Assim que souber o resultado, confirme a decisão e entenda exatamente o motivo indicado no laudo pericial, porque é ele que orienta a estratégia seguinte.

Você consegue ver o resultado e baixar o laudo no Meu INSS. A partir da publicação deste resultado, contam-se os prazos para interpor recurso, caso isso faça sentido no seu caso. 

É importante saber que, atualmente, não cabe mais pedido de reconsideração. Caso encontre erro no tipo do benefício concedido ou no valor, é possível pedir revisão, mas, nos casos de negativa, as principais opções são: 

  1. Apresentar recurso administrativo (apesar de pouco efetivo);
  2. Ajuizar um processo judicial (caminho mais recomendado) ou; 
  3. Após 30 dias, fazer um novo pedido junto ao INSS.

Salve o laudo em PDF e revise com atenção: o que o perito concluiu?
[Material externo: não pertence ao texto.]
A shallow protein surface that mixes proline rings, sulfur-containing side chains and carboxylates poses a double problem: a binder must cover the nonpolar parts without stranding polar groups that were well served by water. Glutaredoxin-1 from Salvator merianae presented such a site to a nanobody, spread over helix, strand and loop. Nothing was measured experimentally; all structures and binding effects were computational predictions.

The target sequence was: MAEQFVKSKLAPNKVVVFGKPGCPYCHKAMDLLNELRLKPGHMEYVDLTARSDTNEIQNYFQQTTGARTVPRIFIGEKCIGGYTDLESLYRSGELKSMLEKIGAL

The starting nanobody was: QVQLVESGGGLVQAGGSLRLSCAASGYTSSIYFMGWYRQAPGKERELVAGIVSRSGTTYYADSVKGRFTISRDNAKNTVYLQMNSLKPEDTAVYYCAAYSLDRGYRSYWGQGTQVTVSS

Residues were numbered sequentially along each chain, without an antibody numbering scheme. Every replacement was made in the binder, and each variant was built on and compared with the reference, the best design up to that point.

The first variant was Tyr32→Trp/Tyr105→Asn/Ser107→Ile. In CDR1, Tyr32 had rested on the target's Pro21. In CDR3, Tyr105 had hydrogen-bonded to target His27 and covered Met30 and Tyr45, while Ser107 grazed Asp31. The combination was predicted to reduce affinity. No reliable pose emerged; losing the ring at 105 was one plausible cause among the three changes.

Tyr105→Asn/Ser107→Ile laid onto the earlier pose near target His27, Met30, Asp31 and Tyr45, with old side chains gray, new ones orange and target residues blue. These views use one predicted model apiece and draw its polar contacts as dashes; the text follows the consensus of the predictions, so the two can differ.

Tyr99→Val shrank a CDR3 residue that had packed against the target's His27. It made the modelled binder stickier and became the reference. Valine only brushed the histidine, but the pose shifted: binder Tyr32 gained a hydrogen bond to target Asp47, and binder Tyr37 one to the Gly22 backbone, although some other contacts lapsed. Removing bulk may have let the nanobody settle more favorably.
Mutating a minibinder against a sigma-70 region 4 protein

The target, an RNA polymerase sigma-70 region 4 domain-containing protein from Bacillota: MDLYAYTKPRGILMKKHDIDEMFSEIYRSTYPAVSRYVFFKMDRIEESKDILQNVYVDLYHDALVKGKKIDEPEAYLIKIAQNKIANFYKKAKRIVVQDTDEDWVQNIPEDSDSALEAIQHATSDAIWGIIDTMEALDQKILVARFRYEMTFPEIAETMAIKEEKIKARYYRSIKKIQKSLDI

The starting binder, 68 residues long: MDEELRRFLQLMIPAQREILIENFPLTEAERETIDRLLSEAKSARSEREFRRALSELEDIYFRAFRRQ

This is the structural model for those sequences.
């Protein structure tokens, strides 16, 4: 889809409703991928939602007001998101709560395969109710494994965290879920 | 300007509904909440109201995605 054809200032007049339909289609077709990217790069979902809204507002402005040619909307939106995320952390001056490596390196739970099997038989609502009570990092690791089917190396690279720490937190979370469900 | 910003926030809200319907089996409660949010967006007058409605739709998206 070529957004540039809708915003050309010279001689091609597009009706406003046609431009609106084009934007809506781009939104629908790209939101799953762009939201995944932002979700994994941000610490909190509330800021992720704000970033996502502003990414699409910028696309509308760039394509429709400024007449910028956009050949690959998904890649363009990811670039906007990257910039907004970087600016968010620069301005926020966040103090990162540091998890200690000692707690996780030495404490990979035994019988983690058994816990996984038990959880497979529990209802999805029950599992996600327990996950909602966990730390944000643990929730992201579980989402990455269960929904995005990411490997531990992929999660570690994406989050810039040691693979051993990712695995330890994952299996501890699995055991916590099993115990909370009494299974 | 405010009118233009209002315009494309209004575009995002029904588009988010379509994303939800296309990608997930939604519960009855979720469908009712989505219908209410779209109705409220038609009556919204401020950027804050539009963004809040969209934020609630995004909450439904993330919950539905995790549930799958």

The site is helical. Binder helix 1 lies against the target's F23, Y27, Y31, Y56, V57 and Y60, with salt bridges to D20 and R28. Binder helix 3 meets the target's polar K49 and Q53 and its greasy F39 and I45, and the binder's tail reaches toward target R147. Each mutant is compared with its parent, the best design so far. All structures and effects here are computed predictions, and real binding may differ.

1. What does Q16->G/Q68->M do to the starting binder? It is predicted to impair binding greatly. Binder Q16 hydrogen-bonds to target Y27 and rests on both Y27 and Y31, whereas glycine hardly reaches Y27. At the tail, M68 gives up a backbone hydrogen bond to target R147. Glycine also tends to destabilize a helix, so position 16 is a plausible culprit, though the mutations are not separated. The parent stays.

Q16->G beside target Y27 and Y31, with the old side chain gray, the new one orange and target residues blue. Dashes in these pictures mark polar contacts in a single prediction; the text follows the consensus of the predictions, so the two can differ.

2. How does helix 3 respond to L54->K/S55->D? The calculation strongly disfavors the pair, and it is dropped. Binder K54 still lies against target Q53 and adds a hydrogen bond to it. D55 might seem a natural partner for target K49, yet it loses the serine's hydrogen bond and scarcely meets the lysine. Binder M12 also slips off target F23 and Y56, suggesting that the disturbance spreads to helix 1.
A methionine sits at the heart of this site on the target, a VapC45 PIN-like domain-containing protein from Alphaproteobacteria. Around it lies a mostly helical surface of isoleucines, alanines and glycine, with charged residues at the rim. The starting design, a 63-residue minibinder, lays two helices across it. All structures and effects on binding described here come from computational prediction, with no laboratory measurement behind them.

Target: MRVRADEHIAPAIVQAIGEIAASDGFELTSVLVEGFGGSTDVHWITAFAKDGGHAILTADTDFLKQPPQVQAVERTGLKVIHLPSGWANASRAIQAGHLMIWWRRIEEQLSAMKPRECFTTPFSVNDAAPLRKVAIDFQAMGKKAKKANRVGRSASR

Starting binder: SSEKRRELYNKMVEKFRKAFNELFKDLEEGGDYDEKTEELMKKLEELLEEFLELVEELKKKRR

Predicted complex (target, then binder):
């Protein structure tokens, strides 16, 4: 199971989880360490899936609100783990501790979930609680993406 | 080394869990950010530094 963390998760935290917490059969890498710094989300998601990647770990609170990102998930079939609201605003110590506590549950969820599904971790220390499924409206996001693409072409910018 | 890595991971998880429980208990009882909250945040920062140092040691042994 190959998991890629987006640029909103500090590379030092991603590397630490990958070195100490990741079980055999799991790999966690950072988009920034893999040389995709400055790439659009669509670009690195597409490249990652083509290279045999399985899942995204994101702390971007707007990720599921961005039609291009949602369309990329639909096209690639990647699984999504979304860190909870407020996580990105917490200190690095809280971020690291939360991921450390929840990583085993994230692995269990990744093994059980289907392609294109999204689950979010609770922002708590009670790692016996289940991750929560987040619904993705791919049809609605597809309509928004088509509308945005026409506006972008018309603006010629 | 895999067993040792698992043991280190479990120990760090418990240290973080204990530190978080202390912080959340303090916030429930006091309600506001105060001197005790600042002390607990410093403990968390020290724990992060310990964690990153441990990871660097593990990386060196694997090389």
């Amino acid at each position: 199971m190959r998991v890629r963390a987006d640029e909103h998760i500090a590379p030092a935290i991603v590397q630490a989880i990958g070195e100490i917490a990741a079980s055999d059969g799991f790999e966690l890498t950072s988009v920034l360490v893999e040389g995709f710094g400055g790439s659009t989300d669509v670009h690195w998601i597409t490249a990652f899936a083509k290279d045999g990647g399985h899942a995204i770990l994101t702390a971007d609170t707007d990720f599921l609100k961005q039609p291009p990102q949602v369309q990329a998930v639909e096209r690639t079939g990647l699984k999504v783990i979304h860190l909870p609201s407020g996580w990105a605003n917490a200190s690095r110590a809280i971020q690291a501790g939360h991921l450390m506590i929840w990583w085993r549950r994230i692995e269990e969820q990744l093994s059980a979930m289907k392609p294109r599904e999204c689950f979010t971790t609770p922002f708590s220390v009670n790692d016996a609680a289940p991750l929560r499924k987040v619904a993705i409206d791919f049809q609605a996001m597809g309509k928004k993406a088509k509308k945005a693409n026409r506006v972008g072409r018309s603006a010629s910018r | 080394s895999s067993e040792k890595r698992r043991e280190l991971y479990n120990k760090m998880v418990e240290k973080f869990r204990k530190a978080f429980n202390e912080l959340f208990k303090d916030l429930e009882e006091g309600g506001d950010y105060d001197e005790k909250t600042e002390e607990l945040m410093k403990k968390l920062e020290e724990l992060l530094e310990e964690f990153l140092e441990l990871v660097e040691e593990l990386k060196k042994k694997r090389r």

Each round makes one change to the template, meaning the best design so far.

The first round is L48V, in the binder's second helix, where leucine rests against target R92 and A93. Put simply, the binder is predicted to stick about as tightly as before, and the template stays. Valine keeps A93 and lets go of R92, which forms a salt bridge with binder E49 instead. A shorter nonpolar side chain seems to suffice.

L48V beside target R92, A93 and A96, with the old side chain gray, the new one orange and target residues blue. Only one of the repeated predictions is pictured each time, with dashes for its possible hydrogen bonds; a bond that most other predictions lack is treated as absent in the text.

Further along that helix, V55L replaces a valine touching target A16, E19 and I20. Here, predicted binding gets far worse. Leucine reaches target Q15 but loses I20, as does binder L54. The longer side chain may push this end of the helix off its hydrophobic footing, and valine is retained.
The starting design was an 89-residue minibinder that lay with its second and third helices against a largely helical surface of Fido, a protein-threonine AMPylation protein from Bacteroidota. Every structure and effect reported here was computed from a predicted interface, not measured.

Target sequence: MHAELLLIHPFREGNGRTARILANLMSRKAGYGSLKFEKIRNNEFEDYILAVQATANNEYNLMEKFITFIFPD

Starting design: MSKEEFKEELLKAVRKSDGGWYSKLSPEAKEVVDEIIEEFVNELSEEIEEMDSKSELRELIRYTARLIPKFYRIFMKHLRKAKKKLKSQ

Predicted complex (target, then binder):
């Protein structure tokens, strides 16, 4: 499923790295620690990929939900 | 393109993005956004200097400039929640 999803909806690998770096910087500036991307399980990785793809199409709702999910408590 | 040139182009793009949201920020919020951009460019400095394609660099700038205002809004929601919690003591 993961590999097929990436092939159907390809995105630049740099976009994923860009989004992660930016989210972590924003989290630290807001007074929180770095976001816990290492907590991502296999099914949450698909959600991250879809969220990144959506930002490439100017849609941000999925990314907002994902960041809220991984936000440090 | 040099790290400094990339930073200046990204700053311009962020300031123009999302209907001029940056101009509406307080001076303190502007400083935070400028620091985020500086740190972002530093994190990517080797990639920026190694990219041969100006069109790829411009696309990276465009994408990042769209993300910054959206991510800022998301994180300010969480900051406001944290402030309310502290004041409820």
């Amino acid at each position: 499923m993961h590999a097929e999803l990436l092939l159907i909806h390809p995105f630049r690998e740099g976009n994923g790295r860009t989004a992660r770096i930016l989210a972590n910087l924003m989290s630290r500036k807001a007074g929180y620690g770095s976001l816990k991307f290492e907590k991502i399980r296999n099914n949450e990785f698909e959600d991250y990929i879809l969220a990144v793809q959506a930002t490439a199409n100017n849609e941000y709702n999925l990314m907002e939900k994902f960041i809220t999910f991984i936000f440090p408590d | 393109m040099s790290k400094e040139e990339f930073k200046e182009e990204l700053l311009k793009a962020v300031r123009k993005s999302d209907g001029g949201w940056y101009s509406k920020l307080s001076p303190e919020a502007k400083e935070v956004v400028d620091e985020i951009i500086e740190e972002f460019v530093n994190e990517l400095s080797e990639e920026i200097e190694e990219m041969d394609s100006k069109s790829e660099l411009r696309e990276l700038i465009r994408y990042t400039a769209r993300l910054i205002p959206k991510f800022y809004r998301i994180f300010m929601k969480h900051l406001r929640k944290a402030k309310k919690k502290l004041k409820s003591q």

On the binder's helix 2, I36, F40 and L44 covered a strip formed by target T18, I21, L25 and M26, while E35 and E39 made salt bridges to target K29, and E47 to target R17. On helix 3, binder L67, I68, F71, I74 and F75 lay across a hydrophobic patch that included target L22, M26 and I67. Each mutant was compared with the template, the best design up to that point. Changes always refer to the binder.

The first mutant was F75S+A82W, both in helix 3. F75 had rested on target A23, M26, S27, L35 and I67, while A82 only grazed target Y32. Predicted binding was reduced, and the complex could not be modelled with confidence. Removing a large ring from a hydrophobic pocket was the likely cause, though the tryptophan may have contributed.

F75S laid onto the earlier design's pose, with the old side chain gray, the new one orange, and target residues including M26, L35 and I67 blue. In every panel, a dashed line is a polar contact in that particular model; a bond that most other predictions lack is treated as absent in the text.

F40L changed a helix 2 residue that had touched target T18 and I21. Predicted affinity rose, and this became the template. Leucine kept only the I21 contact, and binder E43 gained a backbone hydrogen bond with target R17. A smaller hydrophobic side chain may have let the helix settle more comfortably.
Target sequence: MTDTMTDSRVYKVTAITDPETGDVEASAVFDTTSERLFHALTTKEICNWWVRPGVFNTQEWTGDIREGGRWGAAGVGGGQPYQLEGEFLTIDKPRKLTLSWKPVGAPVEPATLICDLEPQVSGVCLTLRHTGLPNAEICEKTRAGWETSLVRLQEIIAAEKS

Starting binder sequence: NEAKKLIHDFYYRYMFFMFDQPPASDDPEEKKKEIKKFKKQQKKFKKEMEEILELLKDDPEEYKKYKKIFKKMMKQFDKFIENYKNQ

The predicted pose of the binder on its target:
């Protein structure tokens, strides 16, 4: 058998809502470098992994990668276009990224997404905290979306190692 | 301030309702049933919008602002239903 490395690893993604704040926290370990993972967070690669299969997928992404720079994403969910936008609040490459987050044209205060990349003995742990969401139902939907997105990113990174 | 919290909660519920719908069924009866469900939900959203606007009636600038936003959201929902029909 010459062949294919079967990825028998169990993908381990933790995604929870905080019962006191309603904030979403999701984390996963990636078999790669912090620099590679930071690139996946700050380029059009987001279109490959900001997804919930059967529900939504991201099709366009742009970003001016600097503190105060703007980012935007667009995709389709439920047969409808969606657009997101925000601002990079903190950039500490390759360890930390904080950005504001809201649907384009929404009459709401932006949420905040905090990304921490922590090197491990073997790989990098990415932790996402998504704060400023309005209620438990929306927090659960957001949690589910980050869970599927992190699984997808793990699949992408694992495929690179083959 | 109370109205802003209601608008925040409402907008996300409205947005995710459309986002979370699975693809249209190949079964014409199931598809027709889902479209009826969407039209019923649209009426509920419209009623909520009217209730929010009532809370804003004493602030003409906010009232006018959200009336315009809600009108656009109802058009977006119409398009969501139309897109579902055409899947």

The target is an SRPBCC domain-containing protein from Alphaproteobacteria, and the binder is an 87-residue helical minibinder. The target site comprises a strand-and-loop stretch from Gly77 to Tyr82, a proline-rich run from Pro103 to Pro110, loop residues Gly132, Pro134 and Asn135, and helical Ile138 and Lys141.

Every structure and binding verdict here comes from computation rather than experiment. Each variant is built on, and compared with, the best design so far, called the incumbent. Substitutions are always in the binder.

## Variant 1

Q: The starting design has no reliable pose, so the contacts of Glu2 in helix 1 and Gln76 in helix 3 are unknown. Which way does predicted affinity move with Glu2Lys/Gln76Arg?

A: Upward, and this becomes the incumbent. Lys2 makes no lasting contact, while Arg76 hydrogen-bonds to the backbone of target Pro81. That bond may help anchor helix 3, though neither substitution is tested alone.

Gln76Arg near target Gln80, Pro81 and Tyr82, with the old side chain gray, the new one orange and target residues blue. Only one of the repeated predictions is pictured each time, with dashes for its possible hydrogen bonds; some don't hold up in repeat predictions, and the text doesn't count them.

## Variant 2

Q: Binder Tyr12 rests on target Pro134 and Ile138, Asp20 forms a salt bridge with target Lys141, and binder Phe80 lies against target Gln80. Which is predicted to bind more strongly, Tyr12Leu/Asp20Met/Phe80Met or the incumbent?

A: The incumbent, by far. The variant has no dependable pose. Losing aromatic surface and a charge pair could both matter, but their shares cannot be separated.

Quais exames e limitações foram considerados? Entre em contato com um advogado especialista que fará uma análise para definir se a melhor estratégia é apresentar um recurso ou propor uma ação judicial.

  • Onde consultar: Meu INSS > “Resultado de benefício por incapacidade”. 
  • Quando sai: geralmente no mesmo dia da perícia, à noite.
  • Se não conseguir online: ligue 135. 

Motivos mais comuns para a negativa e como resolver

Os motivos mais comuns para o auxílio-doença ser negado pelo INSS têm solução, o essencial é identificar o motivo no laudo e agir de forma prática. Confira os principais e como resolver cada um:

1. Incapacidade não comprovada

Se o perito não reconheceu a incapacidade para trabalhar, o caminho é reforçar as provas:

  • Marque consulta com o médico
  • Peça laudos mais detalhados (com CID), exames atualizados e relato da evolução clínica
  • Descreva com clareza as limitações funcionais, mostrando como a condição afeta suas tarefas no trabalho. 
  • Relatórios ocupacionais (por exemplo, do SESMT ou do médico do trabalho) também ajudam

2. Falta de carência ou perda de qualidade de segurado

Se o problema foi número insuficiente de contribuições ou interrupção no pagamento do INSS, vale revisar seu histórico no site Meu INSS: 

  • Confira se está no período de graça
  • Verifique se está contribuindo corretamente na categoria (CLT, MEI, doméstico etc.).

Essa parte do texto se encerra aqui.